The effect of this process is to further constrict real economic output. US manufacturing grew at the slowest pace in two years last month according to figures released Monday, while the latest monthly jobs report, praised by commentators as “stellar” and “off the charts,” showed that the US added exactly zero jobs in the manufacturing sector in October.
The orgy of financial speculation on Wall Street and in corporate boardrooms is one side of the vast upward redistribution of wealth in the aftermath of the 2008 financial crisis, which has been facilitated by the infusion of cash into the global financial system by the US Federal Reserve and other global central banks. Since the collapse of Lehman Brothers in 2008, the world’s central banks have undertaken some $12.4 trillion in asset purchases, and have cut interest rates on 606 separate occasions, according to the Bank of America research note cited above.
The vast accumulation of wealth by the financial elite is predicated on the continuous reduction of the share of social resources going to the working class. Workers’ incomes have stagnated for decades throughout North America and Europe, and in many countries they are significantly lower than they were before the financial crisis. In the United States, for instance, the income of a typical household fell by 12 percent between 2007 and 2013, according to the Federal Reserve’s survey of consumer finances.
As a result of these processes, the top one percent of the population has accumulated 95 percent of all income gains since 2009, while the wealth of the 400 richest individuals in the US has more than doubled.

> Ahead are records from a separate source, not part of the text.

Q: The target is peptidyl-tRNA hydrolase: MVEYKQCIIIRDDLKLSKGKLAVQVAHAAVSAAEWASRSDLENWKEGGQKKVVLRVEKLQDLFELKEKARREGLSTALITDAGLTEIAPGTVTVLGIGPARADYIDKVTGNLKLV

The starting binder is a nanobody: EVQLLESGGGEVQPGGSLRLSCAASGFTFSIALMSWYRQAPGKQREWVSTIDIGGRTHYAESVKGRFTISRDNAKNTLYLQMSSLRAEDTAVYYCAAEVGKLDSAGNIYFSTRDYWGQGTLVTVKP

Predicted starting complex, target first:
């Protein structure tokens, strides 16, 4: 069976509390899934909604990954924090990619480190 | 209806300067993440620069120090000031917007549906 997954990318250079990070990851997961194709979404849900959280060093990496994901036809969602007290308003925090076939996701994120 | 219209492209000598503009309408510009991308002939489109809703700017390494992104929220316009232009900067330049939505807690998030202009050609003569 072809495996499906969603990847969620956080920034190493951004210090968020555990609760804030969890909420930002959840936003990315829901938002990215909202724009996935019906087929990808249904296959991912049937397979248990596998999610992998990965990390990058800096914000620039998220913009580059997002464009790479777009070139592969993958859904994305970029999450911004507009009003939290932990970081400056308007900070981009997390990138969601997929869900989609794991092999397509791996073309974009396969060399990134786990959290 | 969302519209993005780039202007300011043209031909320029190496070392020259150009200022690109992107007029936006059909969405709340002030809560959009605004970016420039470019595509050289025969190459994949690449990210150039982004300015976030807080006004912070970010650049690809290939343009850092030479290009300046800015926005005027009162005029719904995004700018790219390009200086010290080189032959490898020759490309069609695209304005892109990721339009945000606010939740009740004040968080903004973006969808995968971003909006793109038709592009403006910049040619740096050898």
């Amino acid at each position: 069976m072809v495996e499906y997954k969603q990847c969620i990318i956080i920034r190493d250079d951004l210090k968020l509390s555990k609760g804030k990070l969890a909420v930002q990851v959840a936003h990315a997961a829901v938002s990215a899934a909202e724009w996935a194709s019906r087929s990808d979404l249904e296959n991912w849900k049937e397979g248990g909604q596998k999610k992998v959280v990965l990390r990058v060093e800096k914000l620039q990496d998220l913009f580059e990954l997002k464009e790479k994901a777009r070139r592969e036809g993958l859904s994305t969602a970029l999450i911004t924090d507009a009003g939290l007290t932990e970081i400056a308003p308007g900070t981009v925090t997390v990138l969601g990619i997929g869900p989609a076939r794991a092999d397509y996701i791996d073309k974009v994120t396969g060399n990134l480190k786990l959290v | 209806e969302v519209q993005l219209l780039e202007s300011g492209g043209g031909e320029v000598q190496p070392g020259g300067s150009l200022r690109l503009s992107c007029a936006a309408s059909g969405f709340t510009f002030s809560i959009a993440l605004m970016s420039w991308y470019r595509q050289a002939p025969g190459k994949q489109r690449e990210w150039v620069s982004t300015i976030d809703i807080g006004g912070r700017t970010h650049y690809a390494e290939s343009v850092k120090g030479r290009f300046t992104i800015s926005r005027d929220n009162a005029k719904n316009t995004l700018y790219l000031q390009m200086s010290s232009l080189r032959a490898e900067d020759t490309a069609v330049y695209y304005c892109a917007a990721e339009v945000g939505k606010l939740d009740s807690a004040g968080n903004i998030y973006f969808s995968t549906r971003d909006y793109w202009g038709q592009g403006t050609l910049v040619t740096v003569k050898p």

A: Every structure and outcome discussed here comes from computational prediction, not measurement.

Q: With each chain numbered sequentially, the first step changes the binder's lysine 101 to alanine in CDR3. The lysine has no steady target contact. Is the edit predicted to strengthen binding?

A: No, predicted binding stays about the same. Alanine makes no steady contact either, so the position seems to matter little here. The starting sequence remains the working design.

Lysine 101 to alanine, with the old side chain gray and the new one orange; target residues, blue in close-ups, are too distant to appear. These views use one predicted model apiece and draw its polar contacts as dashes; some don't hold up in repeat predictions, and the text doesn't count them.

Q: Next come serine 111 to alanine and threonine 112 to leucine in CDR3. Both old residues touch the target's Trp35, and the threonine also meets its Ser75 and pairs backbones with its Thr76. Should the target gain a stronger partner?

The growth of social inequality has likewise fueled a growth of opposition to the capitalist system and the domination of the financial elite over all aspects of society.

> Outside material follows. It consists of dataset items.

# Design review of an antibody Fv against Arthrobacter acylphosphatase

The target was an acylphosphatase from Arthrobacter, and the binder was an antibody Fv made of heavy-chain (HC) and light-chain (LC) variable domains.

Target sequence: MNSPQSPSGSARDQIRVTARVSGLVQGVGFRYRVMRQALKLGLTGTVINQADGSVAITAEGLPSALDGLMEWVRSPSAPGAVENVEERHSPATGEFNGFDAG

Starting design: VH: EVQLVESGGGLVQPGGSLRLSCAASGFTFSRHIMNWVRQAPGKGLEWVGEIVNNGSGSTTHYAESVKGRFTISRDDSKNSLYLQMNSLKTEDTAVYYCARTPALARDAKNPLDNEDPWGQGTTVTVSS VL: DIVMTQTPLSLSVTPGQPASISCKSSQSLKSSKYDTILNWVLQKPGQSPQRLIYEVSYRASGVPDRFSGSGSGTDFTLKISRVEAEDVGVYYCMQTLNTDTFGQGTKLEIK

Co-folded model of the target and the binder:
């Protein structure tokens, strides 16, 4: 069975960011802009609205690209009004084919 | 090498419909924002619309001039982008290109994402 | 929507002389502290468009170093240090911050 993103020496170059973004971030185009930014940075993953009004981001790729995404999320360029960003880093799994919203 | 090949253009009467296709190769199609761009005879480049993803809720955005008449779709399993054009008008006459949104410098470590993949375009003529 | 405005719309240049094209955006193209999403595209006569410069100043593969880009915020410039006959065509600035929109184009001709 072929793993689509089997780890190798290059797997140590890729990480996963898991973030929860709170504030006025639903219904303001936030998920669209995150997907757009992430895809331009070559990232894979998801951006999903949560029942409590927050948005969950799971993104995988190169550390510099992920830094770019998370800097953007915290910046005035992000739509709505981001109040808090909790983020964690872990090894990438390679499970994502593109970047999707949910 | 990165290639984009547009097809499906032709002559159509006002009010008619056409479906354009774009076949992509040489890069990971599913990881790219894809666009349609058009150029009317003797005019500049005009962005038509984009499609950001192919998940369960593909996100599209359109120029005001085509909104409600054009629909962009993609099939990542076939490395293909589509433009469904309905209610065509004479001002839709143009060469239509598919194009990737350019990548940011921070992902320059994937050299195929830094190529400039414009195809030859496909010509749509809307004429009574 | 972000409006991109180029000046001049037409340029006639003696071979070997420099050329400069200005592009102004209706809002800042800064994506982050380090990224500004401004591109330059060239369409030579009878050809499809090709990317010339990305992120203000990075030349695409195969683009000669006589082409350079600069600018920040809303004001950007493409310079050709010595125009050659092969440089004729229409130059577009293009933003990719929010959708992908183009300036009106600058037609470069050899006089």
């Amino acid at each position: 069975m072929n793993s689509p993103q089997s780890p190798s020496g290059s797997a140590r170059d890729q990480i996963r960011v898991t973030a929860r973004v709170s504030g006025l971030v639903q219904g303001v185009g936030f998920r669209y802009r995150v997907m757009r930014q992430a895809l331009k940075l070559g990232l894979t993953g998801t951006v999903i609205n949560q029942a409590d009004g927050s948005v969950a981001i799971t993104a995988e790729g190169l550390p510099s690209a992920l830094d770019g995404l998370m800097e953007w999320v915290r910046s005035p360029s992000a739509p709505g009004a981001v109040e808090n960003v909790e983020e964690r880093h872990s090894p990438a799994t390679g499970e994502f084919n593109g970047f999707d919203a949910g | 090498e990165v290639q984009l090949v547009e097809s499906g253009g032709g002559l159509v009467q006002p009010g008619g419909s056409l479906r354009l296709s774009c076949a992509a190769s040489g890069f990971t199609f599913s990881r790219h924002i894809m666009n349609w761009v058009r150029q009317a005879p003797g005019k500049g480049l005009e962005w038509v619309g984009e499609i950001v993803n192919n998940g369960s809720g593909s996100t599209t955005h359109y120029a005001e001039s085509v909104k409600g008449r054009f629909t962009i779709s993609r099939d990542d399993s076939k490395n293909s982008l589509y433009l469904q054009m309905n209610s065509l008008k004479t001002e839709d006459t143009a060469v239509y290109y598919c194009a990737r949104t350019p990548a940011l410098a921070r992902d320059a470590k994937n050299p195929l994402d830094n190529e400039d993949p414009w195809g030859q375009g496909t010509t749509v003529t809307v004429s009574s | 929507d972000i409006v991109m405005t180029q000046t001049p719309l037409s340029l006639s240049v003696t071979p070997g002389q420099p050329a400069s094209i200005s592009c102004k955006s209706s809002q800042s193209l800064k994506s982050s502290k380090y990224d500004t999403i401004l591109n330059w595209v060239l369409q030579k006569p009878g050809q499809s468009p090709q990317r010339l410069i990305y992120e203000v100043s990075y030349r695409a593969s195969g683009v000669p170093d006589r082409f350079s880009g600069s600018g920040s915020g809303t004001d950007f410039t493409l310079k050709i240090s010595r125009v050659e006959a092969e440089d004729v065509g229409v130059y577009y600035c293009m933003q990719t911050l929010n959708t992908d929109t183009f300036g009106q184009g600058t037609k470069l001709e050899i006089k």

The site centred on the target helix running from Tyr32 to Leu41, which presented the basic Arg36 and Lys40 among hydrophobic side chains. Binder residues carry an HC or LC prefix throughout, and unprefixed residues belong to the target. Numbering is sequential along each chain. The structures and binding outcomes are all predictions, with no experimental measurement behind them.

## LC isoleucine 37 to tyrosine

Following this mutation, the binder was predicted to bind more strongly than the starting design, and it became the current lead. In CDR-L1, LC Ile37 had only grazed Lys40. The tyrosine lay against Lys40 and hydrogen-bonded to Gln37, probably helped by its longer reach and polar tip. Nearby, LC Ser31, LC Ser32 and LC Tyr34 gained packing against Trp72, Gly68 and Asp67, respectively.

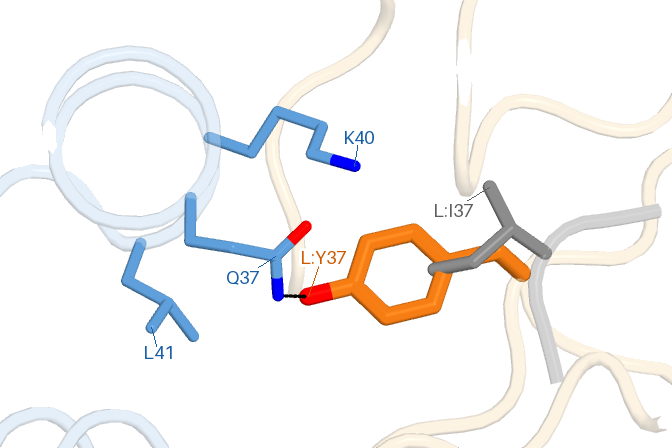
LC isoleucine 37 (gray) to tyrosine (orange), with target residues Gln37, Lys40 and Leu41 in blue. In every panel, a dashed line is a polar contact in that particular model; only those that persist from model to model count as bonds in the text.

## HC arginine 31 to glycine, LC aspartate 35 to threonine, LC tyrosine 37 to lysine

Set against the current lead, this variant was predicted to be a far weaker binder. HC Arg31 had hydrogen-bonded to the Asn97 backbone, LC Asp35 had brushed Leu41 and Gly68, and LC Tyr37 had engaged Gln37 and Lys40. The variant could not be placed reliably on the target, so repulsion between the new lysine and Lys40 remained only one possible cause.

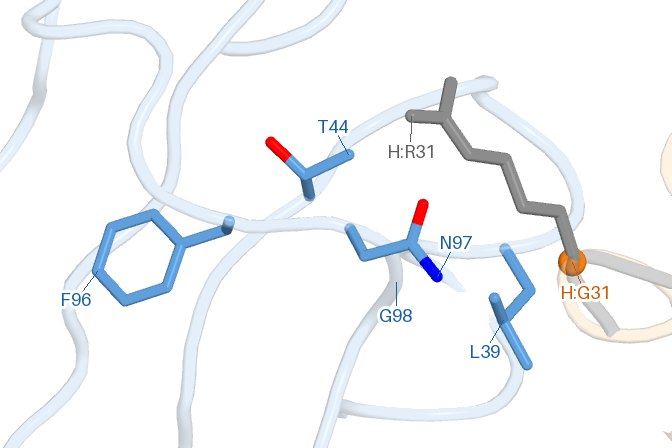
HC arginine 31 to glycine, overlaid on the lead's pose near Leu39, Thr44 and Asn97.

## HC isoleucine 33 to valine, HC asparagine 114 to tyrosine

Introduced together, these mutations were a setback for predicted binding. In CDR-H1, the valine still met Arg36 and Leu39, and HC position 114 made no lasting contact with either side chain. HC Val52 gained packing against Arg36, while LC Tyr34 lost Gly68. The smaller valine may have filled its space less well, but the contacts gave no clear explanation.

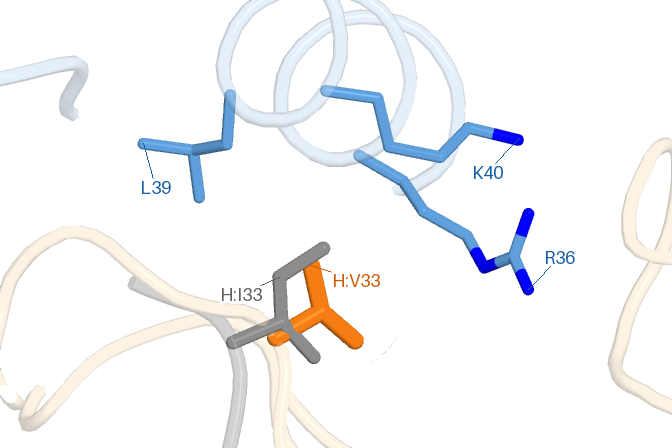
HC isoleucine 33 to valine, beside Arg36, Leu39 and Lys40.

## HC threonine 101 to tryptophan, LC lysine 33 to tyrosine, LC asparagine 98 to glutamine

This does much to explain the hysterical response by the ruling classes of Europe and North America to the November 13 terror attacks in Paris, which were seized upon in France and Brussels to implement sweeping and far-reaching attacks on basic constitutional rights, allowing the police to arrest and seize the possessions of anyone, and to ban assemblies and demonstrations. In the United States, the Paris attacks have been used to renew calls for the criminalization of encrypted communications.
It is worth noting that, despite the supposedly earth-shattering and paradigm-changing attacks in Paris, which have led some of the world’s oldest “democracies” to abandon principles that they claim to have upheld for nearly two centuries, the global markets seem unfazed. In the 10 days since the Paris terror attacks, stock prices have risen in almost every country. The French CAC is up by 1.69 percent, the US Nasdaq is up by 3.5 percent and the German DAX is up by 3.59 percent.
“Finance capital strives for domination, not freedom,” noted the Russian revolutionary Lenin, quoting the socialist economist Rudolf Hilferding. As in the periods before the First and Second World Wars, the ruling classes increasingly see an open turn to police-state forms of rule as the surest means to ensure the protection and expansion of their wealth.